Al Maestro Rapacchietta saranno dedicate due intere serate musicali (inizio ore 20, Piazza Belvedere), con la partecipazione del Gruppo, diretto dal figlio Franco, "Folk Vomano", del duo "Campioni d'Italia" e di numerose altre realtà del territorio che dell'utilizzo dell'organetto hanno fatto il loro tratto distintivo. Domenica 17 giugno (ore 10, Sala Consiliare del Municipio) sarà invece l'occasione per riconoscere pubblicamente il fondamentale ruolo svolto da Rapacchietta nella diffusione e nella valorizzazione dell'organetto e delle musica tradizionale abruzzese: nell'occasione il Comune di Cellino Attanasio gli conferirà l'Attestato di Civica Benemerenza.
Ma l'agenda degli appuntamenti di "Organetto, Amore e Cultura" non finisce qui. Nella raffinata cornice dell'ex Chiesa di Santo Spirito, con inizio alle ore 16.00, domenica pomeriggio avrà luogo un incontro pubblico dedicato alla storia e all'uso di questo autorevole strumento musicale.

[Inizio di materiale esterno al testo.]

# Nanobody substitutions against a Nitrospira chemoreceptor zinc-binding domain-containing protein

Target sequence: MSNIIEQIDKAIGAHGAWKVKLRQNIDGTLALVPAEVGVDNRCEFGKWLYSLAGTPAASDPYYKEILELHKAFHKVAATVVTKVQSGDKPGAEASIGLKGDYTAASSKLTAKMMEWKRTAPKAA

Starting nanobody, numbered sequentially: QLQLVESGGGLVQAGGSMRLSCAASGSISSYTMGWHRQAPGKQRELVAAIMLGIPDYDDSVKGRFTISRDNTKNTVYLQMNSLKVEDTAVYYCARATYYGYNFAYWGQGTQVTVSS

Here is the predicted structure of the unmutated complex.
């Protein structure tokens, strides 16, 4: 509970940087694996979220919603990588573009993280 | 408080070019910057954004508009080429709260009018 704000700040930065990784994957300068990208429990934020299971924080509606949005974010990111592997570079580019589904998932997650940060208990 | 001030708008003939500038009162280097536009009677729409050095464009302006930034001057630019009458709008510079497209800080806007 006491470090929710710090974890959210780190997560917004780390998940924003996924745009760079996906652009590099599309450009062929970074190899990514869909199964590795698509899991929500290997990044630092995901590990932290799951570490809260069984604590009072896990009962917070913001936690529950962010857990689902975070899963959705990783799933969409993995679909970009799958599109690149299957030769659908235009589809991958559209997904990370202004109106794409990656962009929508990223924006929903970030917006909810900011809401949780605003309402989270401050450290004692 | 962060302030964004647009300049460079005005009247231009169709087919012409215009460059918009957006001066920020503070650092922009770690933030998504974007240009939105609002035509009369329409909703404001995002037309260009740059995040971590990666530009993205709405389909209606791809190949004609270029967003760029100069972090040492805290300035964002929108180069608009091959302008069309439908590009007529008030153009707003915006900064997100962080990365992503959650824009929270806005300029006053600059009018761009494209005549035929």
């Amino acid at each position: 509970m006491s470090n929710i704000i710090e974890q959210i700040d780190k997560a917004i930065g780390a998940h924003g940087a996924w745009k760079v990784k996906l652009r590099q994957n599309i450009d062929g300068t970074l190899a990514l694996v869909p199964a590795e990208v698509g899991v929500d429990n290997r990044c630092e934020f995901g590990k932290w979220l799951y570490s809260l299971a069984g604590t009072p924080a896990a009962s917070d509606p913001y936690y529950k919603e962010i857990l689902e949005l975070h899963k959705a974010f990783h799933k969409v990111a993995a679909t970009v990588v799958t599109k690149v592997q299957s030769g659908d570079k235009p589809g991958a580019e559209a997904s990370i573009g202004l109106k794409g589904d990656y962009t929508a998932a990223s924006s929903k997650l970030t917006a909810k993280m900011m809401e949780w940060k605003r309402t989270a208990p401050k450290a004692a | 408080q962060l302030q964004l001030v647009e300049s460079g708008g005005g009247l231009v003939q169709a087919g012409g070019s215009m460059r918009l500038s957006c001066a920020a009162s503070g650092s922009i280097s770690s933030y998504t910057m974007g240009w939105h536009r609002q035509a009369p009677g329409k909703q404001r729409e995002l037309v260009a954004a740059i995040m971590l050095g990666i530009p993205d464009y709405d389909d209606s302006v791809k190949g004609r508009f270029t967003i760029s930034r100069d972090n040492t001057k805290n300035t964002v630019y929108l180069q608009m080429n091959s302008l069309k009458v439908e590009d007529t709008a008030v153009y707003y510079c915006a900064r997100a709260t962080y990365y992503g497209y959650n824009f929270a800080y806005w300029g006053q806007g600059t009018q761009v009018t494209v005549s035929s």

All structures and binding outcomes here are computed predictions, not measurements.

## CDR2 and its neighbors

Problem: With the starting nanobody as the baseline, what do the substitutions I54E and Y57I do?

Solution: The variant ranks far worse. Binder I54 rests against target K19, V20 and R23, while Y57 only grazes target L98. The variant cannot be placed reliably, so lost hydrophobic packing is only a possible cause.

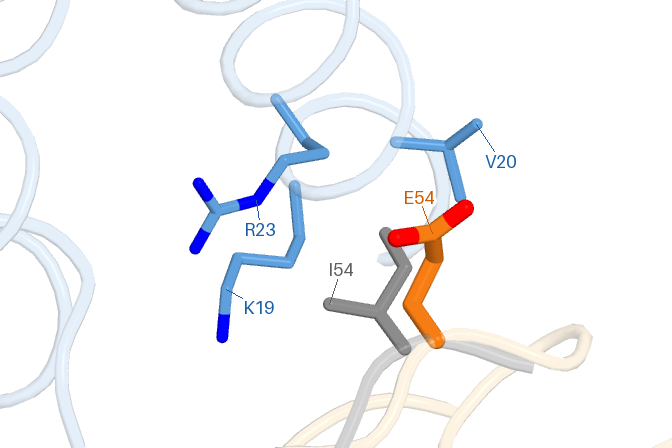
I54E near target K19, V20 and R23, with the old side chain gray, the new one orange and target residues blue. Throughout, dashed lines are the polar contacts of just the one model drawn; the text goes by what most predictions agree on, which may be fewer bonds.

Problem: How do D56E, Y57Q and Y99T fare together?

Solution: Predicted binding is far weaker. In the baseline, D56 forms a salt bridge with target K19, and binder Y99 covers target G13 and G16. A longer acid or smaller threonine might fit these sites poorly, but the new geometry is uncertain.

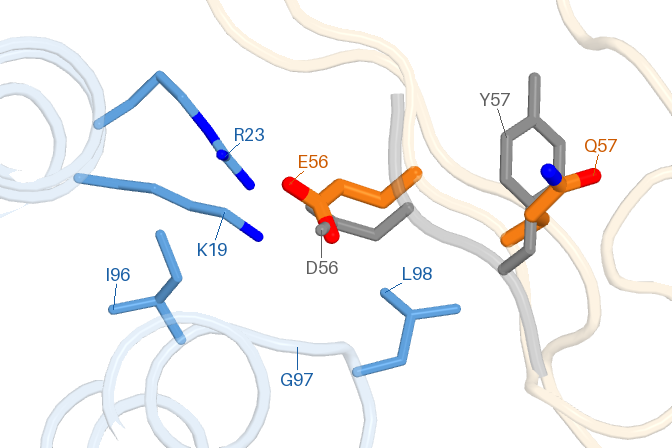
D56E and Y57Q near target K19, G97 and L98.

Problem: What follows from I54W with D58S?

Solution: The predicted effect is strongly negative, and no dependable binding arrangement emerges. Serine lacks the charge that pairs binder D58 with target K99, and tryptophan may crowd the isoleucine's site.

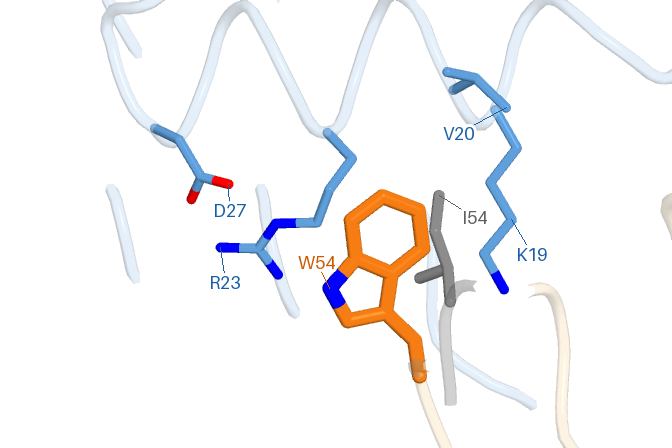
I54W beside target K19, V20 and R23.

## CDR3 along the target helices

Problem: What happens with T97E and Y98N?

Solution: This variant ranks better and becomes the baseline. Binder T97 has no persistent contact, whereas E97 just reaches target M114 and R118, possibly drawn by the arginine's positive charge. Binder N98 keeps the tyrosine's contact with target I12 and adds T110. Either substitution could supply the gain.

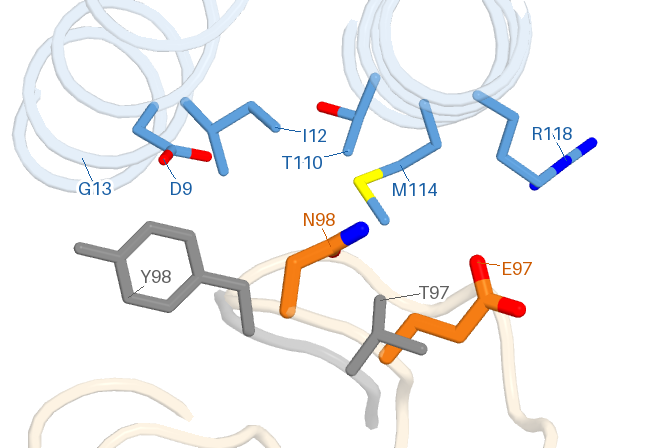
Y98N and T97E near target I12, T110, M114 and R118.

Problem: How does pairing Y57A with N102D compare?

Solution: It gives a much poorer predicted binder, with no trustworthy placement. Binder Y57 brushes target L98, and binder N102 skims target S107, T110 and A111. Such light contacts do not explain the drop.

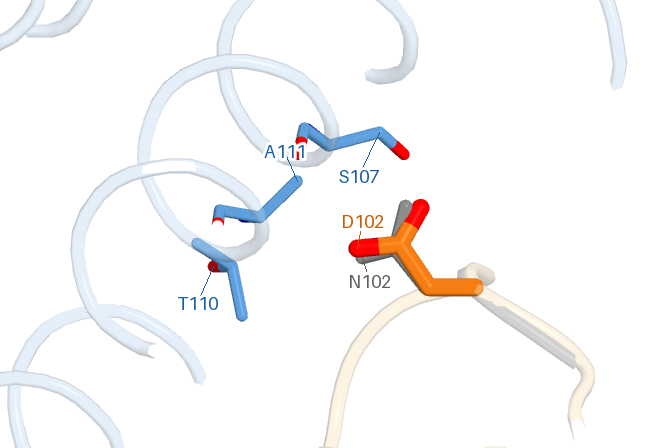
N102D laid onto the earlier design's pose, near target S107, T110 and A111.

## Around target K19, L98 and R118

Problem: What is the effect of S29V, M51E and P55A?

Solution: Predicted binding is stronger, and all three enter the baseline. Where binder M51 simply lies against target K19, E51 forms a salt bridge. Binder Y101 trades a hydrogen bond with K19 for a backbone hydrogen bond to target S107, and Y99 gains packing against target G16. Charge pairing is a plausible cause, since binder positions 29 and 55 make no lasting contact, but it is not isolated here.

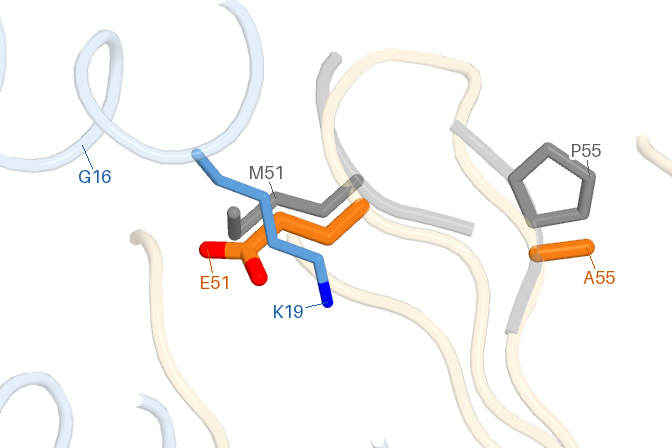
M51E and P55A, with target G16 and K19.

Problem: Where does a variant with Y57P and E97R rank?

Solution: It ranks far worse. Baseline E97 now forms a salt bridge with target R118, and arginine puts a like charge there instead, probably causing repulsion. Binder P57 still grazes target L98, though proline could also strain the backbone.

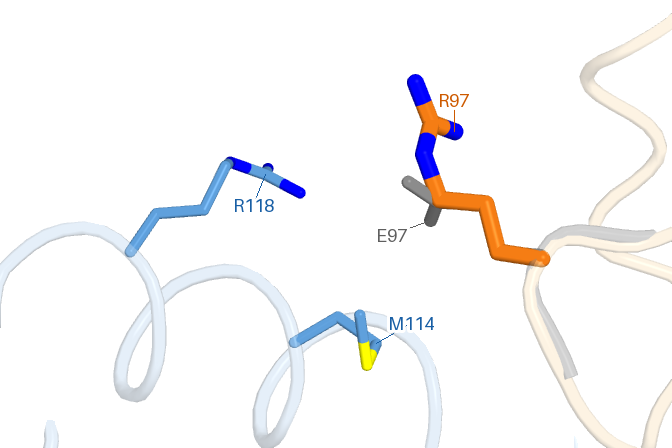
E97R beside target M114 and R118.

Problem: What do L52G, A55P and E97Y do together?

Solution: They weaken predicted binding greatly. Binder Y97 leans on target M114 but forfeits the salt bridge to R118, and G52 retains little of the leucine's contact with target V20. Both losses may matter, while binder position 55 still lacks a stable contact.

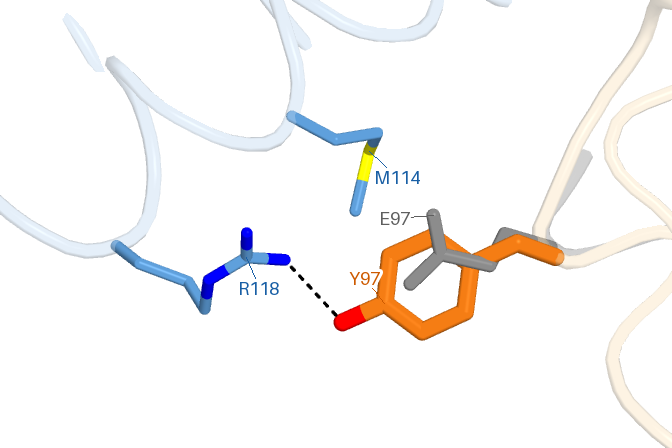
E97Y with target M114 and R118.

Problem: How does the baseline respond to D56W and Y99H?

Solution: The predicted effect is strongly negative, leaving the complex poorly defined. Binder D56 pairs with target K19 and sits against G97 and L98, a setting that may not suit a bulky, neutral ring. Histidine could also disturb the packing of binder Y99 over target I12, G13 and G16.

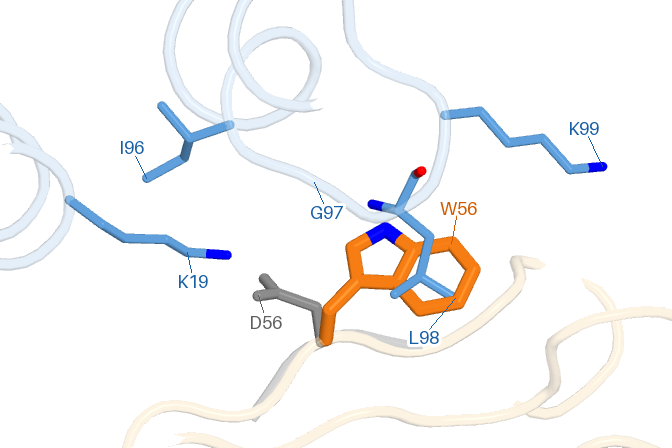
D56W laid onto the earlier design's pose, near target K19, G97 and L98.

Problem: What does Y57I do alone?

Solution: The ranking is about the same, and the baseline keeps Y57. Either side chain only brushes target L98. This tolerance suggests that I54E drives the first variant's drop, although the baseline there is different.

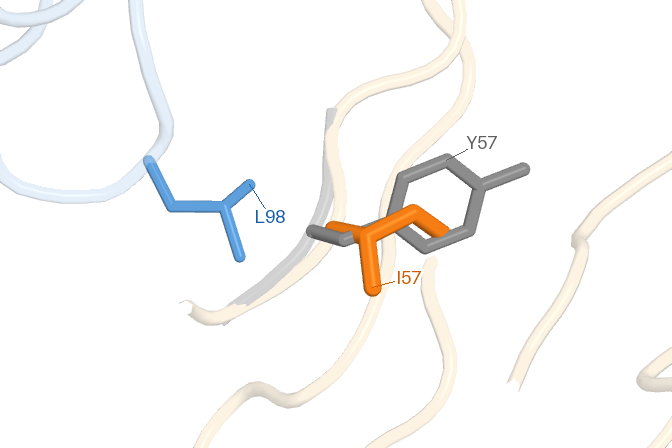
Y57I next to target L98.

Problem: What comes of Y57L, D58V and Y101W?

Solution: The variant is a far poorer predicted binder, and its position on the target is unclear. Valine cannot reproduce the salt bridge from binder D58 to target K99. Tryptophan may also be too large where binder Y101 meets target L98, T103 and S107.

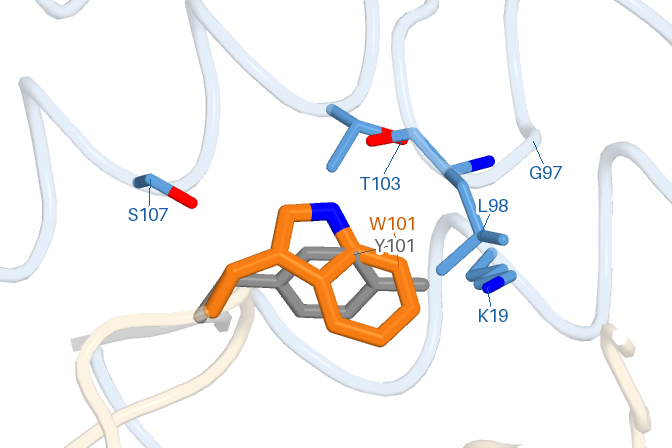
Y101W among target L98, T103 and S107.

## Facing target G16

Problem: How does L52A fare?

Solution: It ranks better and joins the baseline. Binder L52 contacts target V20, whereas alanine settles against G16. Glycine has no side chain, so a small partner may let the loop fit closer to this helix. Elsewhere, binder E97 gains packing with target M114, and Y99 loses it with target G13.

Al convegno "L'Organetto Diatonico: dinamiche di conservazione e trasformazione nella tradizione popolare" parteciperanno infatti suonatori, maestri, costruttori, studiosi e organizzatori di festival che lungo questi anni, grazie al contributo di figure come quella di Rapacchietta, hanno riscoperto e fatto conoscere sonorità e profondità emotive di uno degli strumenti più rilevanti della nostra cultura musicale.